*** Block opens ***

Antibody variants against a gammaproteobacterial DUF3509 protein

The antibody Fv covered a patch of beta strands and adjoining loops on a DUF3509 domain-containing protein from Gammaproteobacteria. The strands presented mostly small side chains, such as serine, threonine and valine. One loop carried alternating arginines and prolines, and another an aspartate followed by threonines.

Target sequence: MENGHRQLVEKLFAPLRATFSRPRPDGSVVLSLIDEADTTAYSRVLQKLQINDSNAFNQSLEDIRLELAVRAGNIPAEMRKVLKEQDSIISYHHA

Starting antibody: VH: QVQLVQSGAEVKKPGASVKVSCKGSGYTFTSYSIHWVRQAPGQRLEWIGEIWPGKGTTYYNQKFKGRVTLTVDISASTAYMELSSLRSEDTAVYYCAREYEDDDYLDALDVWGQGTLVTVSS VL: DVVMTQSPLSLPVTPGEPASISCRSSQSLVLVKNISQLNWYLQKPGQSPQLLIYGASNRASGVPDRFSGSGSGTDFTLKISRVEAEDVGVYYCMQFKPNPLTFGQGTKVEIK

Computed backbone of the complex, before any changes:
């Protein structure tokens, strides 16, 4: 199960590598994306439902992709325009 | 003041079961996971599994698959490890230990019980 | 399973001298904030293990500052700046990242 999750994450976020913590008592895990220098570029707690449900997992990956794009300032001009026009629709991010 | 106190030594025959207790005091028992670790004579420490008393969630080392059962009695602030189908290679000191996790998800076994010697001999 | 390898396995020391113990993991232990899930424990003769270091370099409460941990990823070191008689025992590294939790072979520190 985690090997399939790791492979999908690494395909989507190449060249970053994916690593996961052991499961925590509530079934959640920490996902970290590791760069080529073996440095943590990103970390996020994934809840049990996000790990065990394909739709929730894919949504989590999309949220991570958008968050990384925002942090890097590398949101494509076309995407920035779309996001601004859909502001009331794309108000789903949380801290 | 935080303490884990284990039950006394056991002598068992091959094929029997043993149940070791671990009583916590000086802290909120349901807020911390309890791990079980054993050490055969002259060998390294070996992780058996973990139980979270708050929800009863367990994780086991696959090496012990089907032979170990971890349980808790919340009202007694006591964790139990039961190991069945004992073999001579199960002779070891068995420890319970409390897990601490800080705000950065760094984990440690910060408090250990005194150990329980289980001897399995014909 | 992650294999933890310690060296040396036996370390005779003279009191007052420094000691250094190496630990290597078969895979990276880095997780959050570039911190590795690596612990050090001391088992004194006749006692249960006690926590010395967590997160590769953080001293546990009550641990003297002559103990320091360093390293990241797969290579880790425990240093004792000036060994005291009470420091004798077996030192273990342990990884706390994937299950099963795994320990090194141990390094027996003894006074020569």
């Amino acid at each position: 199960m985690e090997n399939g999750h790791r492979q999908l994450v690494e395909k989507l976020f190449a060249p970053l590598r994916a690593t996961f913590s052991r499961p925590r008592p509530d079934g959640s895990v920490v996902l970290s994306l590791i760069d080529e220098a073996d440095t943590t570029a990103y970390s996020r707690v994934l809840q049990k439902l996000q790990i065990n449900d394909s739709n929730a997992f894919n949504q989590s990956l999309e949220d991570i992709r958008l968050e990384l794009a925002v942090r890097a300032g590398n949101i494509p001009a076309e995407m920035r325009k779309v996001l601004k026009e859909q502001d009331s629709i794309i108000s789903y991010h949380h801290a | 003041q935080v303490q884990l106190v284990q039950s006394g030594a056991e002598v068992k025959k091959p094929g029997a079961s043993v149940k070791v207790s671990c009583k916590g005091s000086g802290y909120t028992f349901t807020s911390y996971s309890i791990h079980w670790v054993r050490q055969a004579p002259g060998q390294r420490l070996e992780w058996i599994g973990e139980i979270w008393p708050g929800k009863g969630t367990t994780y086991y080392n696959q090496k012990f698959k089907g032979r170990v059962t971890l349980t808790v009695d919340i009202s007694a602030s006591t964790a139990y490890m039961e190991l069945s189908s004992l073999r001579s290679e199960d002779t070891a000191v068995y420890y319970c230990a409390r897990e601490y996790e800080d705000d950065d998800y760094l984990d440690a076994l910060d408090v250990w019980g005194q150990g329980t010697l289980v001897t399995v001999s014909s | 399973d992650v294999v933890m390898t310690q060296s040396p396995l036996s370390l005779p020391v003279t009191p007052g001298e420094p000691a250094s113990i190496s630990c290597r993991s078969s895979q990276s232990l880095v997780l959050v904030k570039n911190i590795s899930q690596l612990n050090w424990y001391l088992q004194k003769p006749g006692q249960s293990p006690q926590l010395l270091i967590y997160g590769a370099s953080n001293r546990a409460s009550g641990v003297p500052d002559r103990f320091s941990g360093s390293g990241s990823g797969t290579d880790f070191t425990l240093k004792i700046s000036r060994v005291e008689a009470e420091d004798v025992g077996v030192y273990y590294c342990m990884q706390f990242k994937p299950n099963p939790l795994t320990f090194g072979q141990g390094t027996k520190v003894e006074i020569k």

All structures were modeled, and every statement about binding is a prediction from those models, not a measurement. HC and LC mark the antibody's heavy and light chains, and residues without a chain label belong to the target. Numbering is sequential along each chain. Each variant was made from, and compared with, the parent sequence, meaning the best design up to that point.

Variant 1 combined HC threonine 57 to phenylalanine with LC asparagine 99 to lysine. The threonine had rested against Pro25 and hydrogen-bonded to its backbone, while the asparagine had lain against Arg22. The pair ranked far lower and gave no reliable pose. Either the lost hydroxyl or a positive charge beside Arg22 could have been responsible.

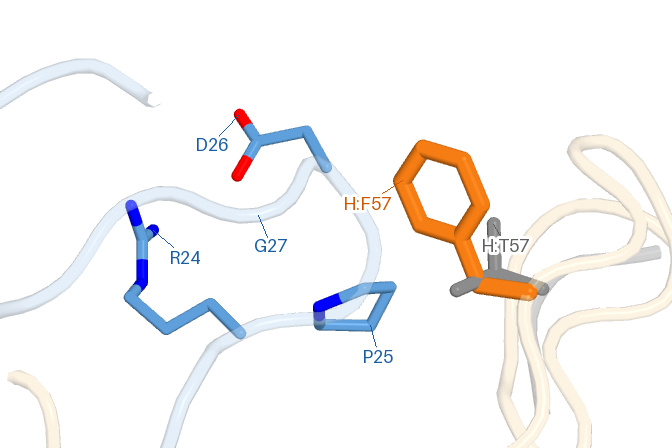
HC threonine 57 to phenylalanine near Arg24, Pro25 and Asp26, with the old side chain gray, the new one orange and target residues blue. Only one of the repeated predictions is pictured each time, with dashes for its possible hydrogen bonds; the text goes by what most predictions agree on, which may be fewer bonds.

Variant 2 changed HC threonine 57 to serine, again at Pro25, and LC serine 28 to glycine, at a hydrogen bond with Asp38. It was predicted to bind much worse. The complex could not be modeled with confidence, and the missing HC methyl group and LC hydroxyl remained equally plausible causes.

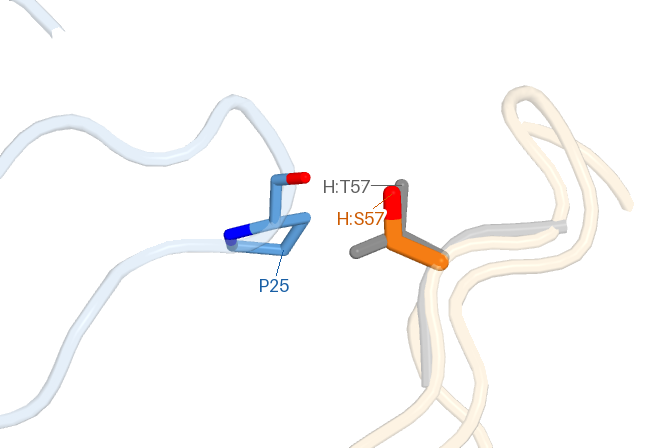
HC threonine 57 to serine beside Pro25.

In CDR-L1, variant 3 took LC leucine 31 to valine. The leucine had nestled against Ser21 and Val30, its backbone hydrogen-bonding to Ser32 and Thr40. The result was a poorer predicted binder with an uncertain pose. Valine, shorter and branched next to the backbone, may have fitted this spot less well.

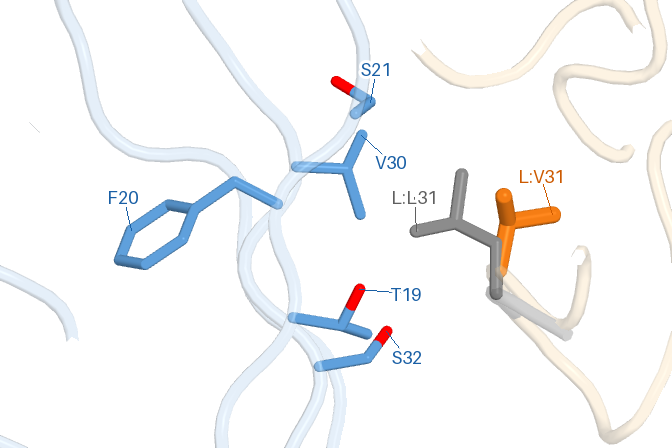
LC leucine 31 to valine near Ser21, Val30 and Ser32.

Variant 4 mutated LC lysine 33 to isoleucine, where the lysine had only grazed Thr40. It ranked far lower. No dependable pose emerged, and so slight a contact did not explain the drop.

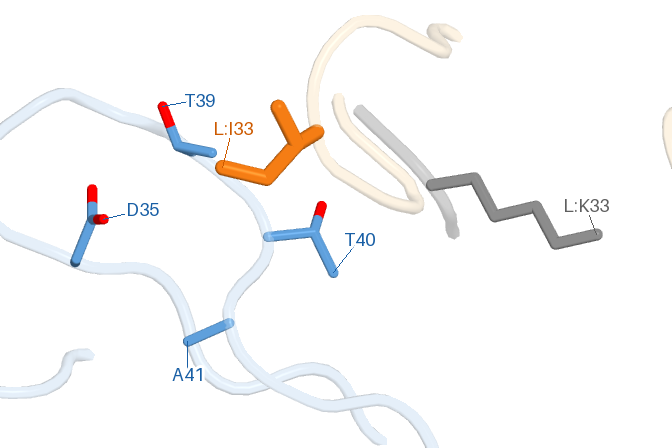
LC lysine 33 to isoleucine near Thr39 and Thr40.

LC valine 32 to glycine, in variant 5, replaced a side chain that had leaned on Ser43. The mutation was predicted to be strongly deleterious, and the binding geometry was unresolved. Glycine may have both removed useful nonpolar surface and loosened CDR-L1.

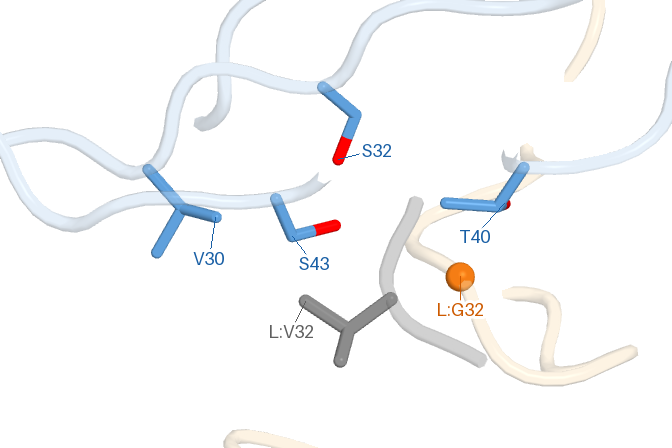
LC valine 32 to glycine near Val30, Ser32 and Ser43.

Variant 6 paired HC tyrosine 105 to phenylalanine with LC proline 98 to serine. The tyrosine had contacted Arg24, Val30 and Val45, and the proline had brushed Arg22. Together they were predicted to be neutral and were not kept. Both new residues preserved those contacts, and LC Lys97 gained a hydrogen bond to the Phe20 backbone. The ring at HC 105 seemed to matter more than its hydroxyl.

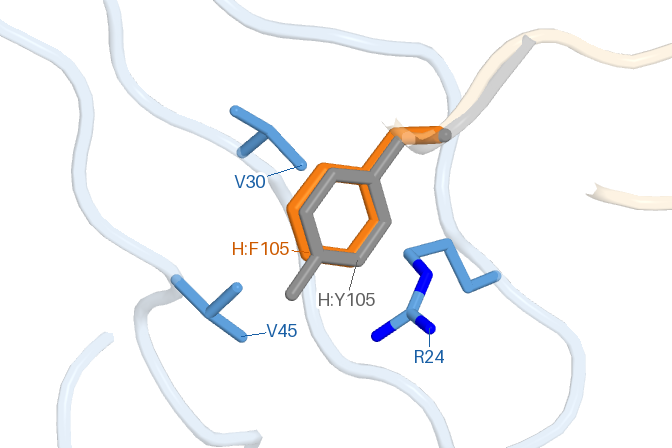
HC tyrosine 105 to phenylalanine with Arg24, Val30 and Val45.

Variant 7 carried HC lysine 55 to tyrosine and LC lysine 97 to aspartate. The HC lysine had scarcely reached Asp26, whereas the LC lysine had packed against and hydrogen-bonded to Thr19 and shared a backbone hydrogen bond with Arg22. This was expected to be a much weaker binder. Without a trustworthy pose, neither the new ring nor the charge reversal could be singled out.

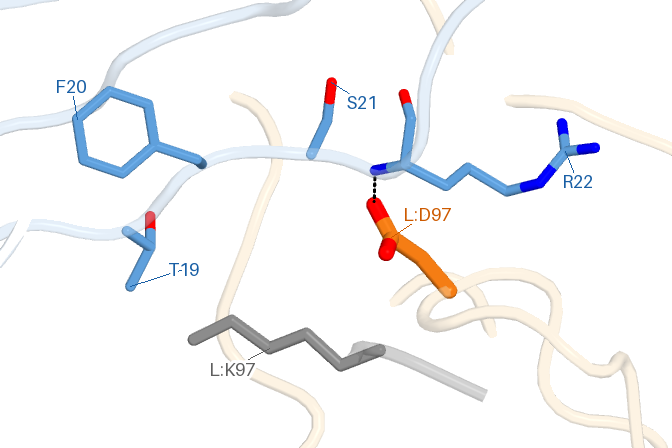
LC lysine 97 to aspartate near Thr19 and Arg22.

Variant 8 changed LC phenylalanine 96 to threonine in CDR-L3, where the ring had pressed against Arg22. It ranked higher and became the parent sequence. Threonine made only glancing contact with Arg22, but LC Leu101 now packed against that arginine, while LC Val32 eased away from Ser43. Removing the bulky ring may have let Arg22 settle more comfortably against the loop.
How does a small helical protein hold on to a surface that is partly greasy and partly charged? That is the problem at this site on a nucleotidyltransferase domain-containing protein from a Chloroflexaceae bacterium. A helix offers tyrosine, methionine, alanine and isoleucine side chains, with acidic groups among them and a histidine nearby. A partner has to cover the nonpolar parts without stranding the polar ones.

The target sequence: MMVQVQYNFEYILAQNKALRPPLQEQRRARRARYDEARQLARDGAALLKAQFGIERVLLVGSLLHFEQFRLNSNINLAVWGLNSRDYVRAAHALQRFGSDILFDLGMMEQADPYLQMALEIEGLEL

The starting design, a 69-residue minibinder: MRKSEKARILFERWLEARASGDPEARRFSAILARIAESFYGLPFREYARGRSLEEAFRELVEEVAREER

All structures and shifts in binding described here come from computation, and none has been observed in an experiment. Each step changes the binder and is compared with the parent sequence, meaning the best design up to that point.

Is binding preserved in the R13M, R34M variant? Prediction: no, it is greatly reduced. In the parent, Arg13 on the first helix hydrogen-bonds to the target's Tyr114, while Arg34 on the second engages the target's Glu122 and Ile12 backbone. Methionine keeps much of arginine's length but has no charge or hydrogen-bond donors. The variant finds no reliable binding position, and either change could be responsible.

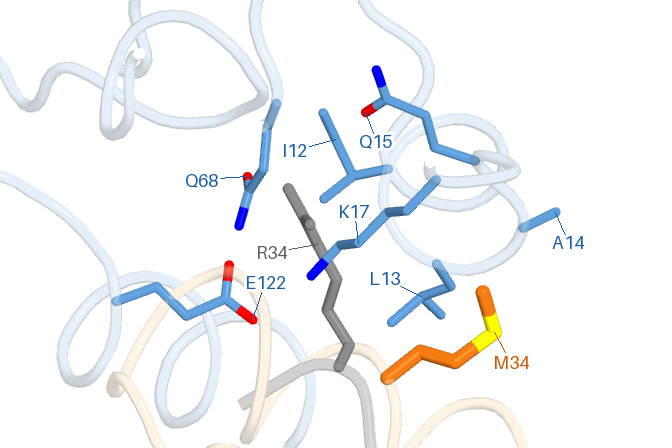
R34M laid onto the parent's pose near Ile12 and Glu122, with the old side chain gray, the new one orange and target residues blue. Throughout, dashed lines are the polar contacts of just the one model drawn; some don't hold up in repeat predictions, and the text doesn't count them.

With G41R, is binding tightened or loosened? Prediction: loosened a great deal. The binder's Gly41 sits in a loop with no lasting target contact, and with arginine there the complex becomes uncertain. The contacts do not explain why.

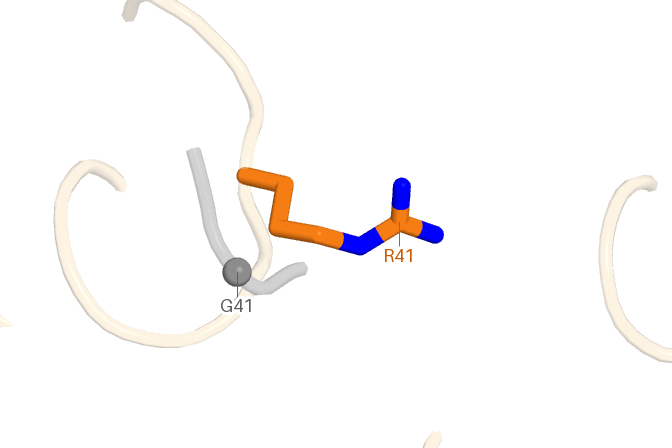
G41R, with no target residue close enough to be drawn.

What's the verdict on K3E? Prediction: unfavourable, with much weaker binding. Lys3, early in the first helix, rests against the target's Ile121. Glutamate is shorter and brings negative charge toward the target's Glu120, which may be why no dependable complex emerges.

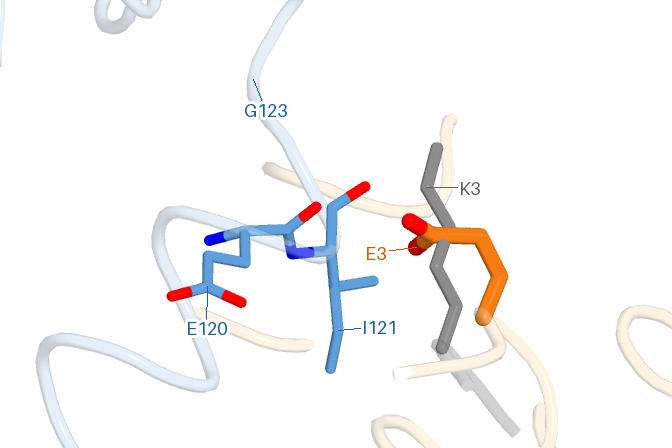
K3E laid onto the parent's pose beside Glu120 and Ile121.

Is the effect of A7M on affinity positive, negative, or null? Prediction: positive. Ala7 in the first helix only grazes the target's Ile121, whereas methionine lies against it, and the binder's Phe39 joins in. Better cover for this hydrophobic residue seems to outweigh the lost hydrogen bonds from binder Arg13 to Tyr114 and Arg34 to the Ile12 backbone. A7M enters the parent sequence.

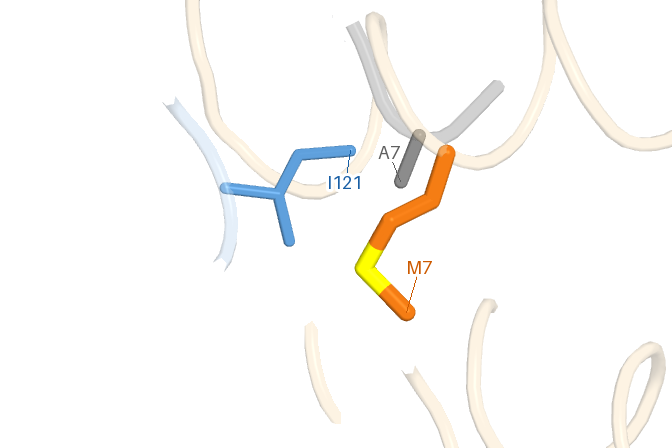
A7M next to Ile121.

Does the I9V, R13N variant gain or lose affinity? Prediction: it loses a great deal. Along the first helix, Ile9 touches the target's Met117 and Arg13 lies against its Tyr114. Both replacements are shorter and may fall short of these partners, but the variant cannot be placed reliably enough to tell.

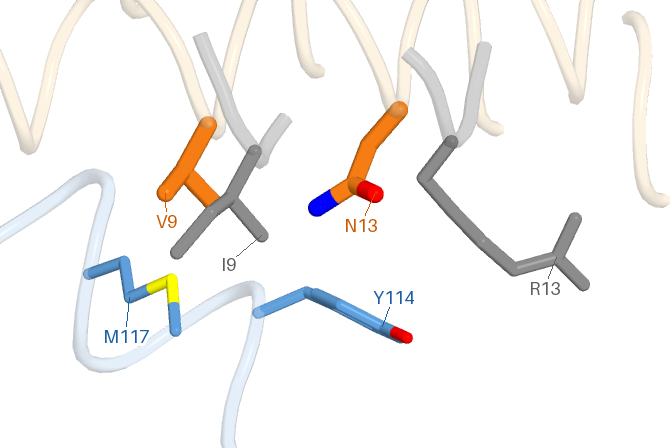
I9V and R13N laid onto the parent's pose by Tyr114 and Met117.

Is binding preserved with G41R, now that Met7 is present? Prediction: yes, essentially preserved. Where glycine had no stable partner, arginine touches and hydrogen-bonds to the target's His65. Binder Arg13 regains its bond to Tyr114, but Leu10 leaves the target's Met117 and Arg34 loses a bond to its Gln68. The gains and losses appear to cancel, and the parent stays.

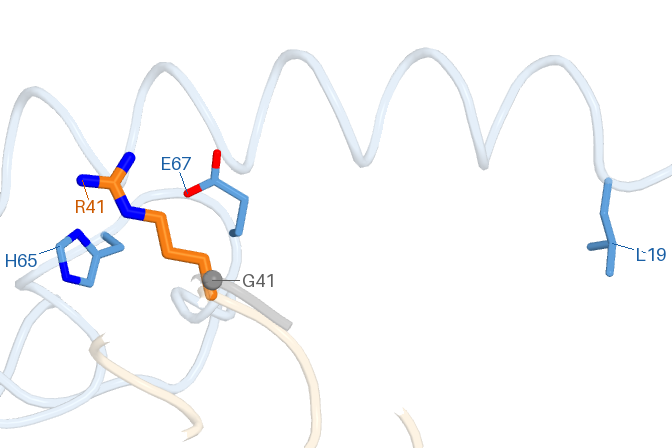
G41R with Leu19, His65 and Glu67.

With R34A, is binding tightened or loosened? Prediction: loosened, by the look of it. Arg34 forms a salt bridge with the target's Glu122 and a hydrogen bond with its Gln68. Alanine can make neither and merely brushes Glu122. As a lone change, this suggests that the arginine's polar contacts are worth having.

*** Block closes ***

• [What is being asked] Once you find the string "nonpolar" in a line of the records, copy that line.

• [Solution for this exercise]
LC valine 32 to glycine, in variant 5, replaced a side chain that had leaned on Ser43. The mutation was predicted to be strongly deleterious, and the binding geometry was unresolved. Glycine may have both removed useful nonpolar surface and loosened CDR-L1.
How does a small helical protein hold on to a surface that is partly greasy and partly charged? That is the problem at this site on a nucleotidyltransferase domain-containing protein from a Chloroflexaceae bacterium. A helix offers tyrosine, methionine, alanine and isoleucine side chains, with acidic groups among them and a histidine nearby. A partner has to cover the nonpolar parts without stranding the polar ones.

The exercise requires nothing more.